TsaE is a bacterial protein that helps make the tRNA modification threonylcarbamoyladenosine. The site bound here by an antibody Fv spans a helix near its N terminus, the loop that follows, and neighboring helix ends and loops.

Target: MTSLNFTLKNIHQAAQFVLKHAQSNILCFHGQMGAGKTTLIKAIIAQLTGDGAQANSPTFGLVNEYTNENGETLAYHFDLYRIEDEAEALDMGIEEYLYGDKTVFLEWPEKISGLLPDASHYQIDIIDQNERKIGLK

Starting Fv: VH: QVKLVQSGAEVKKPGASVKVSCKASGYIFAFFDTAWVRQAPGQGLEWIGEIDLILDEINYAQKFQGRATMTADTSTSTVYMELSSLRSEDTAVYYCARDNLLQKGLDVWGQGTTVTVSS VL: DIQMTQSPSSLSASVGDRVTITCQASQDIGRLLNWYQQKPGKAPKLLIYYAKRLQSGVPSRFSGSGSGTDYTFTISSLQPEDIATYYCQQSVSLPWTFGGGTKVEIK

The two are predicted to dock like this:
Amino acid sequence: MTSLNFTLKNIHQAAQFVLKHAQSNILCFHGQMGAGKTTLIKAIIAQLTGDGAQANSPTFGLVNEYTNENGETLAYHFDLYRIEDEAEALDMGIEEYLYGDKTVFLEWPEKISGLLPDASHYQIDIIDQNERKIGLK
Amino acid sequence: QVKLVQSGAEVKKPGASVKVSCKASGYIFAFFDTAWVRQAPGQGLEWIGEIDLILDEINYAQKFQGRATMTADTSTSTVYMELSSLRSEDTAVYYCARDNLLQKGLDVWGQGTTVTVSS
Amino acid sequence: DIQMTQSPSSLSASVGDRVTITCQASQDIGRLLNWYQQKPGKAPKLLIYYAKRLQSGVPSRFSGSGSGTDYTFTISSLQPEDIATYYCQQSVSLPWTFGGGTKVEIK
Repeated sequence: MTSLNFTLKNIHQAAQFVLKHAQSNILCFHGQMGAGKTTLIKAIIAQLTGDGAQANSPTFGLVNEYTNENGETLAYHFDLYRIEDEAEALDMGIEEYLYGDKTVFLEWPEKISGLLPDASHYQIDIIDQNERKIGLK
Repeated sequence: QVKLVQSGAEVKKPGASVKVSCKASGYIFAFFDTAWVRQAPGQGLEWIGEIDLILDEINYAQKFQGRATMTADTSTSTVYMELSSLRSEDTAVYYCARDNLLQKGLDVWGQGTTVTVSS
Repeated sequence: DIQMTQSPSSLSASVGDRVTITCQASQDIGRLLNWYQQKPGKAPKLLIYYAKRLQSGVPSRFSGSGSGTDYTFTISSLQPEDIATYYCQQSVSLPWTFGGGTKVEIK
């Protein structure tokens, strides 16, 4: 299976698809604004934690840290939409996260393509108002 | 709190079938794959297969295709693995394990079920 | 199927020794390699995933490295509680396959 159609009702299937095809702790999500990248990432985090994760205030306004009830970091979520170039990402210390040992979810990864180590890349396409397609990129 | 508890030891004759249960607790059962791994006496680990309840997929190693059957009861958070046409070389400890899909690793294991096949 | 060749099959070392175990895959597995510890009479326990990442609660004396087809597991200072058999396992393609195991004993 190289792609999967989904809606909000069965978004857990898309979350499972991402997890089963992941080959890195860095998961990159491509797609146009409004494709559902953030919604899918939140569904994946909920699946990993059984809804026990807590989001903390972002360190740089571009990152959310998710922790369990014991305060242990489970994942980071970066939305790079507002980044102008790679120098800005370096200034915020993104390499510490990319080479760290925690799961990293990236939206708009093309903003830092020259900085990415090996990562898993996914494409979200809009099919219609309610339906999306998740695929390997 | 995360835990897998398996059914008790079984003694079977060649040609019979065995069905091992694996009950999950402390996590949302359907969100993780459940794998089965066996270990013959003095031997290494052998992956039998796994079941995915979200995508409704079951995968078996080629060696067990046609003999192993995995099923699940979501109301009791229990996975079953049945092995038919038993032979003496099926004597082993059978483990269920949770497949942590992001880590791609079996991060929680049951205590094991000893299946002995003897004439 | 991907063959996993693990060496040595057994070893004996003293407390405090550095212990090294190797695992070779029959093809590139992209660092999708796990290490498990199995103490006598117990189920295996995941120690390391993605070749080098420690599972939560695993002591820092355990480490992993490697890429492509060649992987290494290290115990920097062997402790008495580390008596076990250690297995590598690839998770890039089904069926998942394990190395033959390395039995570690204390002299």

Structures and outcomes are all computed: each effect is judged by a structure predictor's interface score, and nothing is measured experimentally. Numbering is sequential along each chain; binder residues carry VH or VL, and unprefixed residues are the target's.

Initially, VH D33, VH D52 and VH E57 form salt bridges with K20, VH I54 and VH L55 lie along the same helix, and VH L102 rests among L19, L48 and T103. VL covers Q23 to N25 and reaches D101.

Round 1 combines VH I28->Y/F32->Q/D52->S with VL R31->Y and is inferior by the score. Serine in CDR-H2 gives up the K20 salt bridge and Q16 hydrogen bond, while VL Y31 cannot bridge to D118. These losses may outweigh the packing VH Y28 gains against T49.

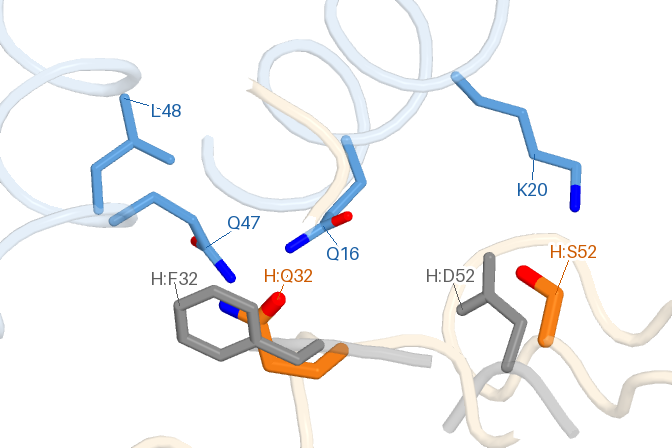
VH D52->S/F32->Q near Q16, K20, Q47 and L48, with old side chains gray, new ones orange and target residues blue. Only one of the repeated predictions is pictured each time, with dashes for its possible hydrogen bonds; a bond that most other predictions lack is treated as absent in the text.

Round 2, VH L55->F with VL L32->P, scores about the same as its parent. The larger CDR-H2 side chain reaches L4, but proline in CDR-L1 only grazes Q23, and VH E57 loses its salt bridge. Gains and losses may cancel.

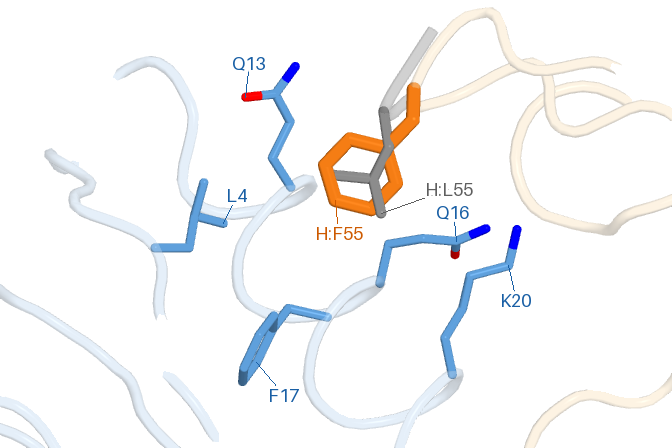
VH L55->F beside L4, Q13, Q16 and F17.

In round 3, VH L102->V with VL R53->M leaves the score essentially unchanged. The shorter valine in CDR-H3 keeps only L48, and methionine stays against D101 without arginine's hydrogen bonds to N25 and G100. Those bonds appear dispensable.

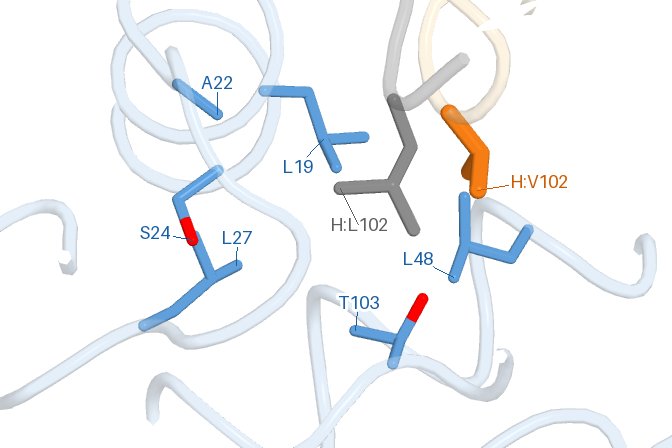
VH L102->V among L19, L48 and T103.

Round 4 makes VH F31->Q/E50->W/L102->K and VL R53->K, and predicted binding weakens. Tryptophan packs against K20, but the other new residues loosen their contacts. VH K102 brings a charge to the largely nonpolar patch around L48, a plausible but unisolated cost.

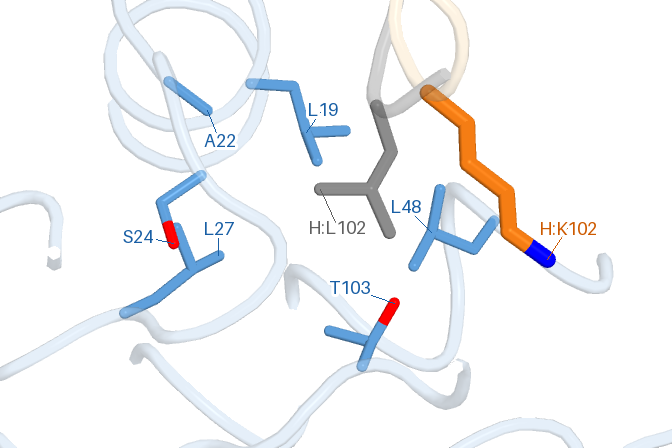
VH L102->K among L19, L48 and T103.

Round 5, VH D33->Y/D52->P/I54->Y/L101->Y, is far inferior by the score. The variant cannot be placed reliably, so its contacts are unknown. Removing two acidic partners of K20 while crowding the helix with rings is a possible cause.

+++

*Prompt*
Leave out all images, then reproduce the entries above exactly.

*Solution for this problem*
TsaE is a bacterial protein that helps make the tRNA modification threonylcarbamoyladenosine. The site bound here by an antibody Fv spans a helix near its N terminus, the loop that follows, and neighboring helix ends and loops.

Target: MTSLNFTLKNIHQAAQFVLKHAQSNILCFHGQMGAGKTTLIKAIIAQLTGDGAQANSPTFGLVNEYTNENGETLAYHFDLYRIEDEAEALDMGIEEYLYGDKTVFLEWPEKISGLLPDASHYQIDIIDQNERKIGLK

Starting Fv: VH: QVKLVQSGAEVKKPGASVKVSCKASGYIFAFFDTAWVRQAPGQGLEWIGEIDLILDEINYAQKFQGRATMTADTSTSTVYMELSSLRSEDTAVYYCARDNLLQKGLDVWGQGTTVTVSS VL: DIQMTQSPSSLSASVGDRVTITCQASQDIGRLLNWYQQKPGKAPKLLIYYAKRLQSGVPSRFSGSGSGTDYTFTISSLQPEDIATYYCQQSVSLPWTFGGGTKVEIK

The two are predicted to dock like this:
Amino acid sequence: MTSLNFTLKNIHQAAQFVLKHAQSNILCFHGQMGAGKTTLIKAIIAQLTGDGAQANSPTFGLVNEYTNENGETLAYHFDLYRIEDEAEALDMGIEEYLYGDKTVFLEWPEKISGLLPDASHYQIDIIDQNERKIGLK
Amino acid sequence: QVKLVQSGAEVKKPGASVKVSCKASGYIFAFFDTAWVRQAPGQGLEWIGEIDLILDEINYAQKFQGRATMTADTSTSTVYMELSSLRSEDTAVYYCARDNLLQKGLDVWGQGTTVTVSS
Amino acid sequence: DIQMTQSPSSLSASVGDRVTITCQASQDIGRLLNWYQQKPGKAPKLLIYYAKRLQSGVPSRFSGSGSGTDYTFTISSLQPEDIATYYCQQSVSLPWTFGGGTKVEIK
Repeated sequence: MTSLNFTLKNIHQAAQFVLKHAQSNILCFHGQMGAGKTTLIKAIIAQLTGDGAQANSPTFGLVNEYTNENGETLAYHFDLYRIEDEAEALDMGIEEYLYGDKTVFLEWPEKISGLLPDASHYQIDIIDQNERKIGLK
Repeated sequence: QVKLVQSGAEVKKPGASVKVSCKASGYIFAFFDTAWVRQAPGQGLEWIGEIDLILDEINYAQKFQGRATMTADTSTSTVYMELSSLRSEDTAVYYCARDNLLQKGLDVWGQGTTVTVSS
Repeated sequence: DIQMTQSPSSLSASVGDRVTITCQASQDIGRLLNWYQQKPGKAPKLLIYYAKRLQSGVPSRFSGSGSGTDYTFTISSLQPEDIATYYCQQSVSLPWTFGGGTKVEIK
């Protein structure tokens, strides 16, 4: 299976698809604004934690840290939409996260393509108002 | 709190079938794959297969295709693995394990079920 | 199927020794390699995933490295509680396959 159609009702299937095809702790999500990248990432985090994760205030306004009830970091979520170039990402210390040992979810990864180590890349396409397609990129 | 508890030891004759249960607790059962791994006496680990309840997929190693059957009861958070046409070389400890899909690793294991096949 | 060749099959070392175990895959597995510890009479326990990442609660004396087809597991200072058999396992393609195991004993 190289792609999967989904809606909000069965978004857990898309979350499972991402997890089963992941080959890195860095998961990159491509797609146009409004494709559902953030919604899918939140569904994946909920699946990993059984809804026990807590989001903390972002360190740089571009990152959310998710922790369990014991305060242990489970994942980071970066939305790079507002980044102008790679120098800005370096200034915020993104390499510490990319080479760290925690799961990293990236939206708009093309903003830092020259900085990415090996990562898993996914494409979200809009099919219609309610339906999306998740695929390997 | 995360835990897998398996059914008790079984003694079977060649040609019979065995069905091992694996009950999950402390996590949302359907969100993780459940794998089965066996270990013959003095031997290494052998992956039998796994079941995915979200995508409704079951995968078996080629060696067990046609003999192993995995099923699940979501109301009791229990996975079953049945092995038919038993032979003496099926004597082993059978483990269920949770497949942590992001880590791609079996991060929680049951205590094991000893299946002995003897004439 | 991907063959996993693990060496040595057994070893004996003293407390405090550095212990090294190797695992070779029959093809590139992209660092999708796990290490498990199995103490006598117990189920295996995941120690390391993605070749080098420690599972939560695993002591820092355990480490992993490697890429492509060649992987290494290290115990920097062997402790008495580390008596076990250690297995590598690839998770890039089904069926998942394990190395033959390395039995570690204390002299």

Structures and outcomes are all computed: each effect is judged by a structure predictor's interface score, and nothing is measured experimentally. Numbering is sequential along each chain; binder residues carry VH or VL, and unprefixed residues are the target's.

Initially, VH D33, VH D52 and VH E57 form salt bridges with K20, VH I54 and VH L55 lie along the same helix, and VH L102 rests among L19, L48 and T103. VL covers Q23 to N25 and reaches D101.

Round 1 combines VH I28->Y/F32->Q/D52->S with VL R31->Y and is inferior by the score. Serine in CDR-H2 gives up the K20 salt bridge and Q16 hydrogen bond, while VL Y31 cannot bridge to D118. These losses may outweigh the packing VH Y28 gains against T49.

VH D52->S/F32->Q near Q16, K20, Q47 and L48, with old side chains gray, new ones orange and target residues blue. Only one of the repeated predictions is pictured each time, with dashes for its possible hydrogen bonds; a bond that most other predictions lack is treated as absent in the text.

Round 2, VH L55->F with VL L32->P, scores about the same as its parent. The larger CDR-H2 side chain reaches L4, but proline in CDR-L1 only grazes Q23, and VH E57 loses its salt bridge. Gains and losses may cancel.

VH L55->F beside L4, Q13, Q16 and F17.

In round 3, VH L102->V with VL R53->M leaves the score essentially unchanged. The shorter valine in CDR-H3 keeps only L48, and methionine stays against D101 without arginine's hydrogen bonds to N25 and G100. Those bonds appear dispensable.

VH L102->V among L19, L48 and T103.

Round 4 makes VH F31->Q/E50->W/L102->K and VL R53->K, and predicted binding weakens. Tryptophan packs against K20, but the other new residues loosen their contacts. VH K102 brings a charge to the largely nonpolar patch around L48, a plausible but unisolated cost.

VH L102->K among L19, L48 and T103.

Round 5, VH D33->Y/D52->P/I54->Y/L101->Y, is far inferior by the score. The variant cannot be placed reliably, so its contacts are unknown. Removing two acidic partners of K20 while crowding the helix with rings is a possible cause.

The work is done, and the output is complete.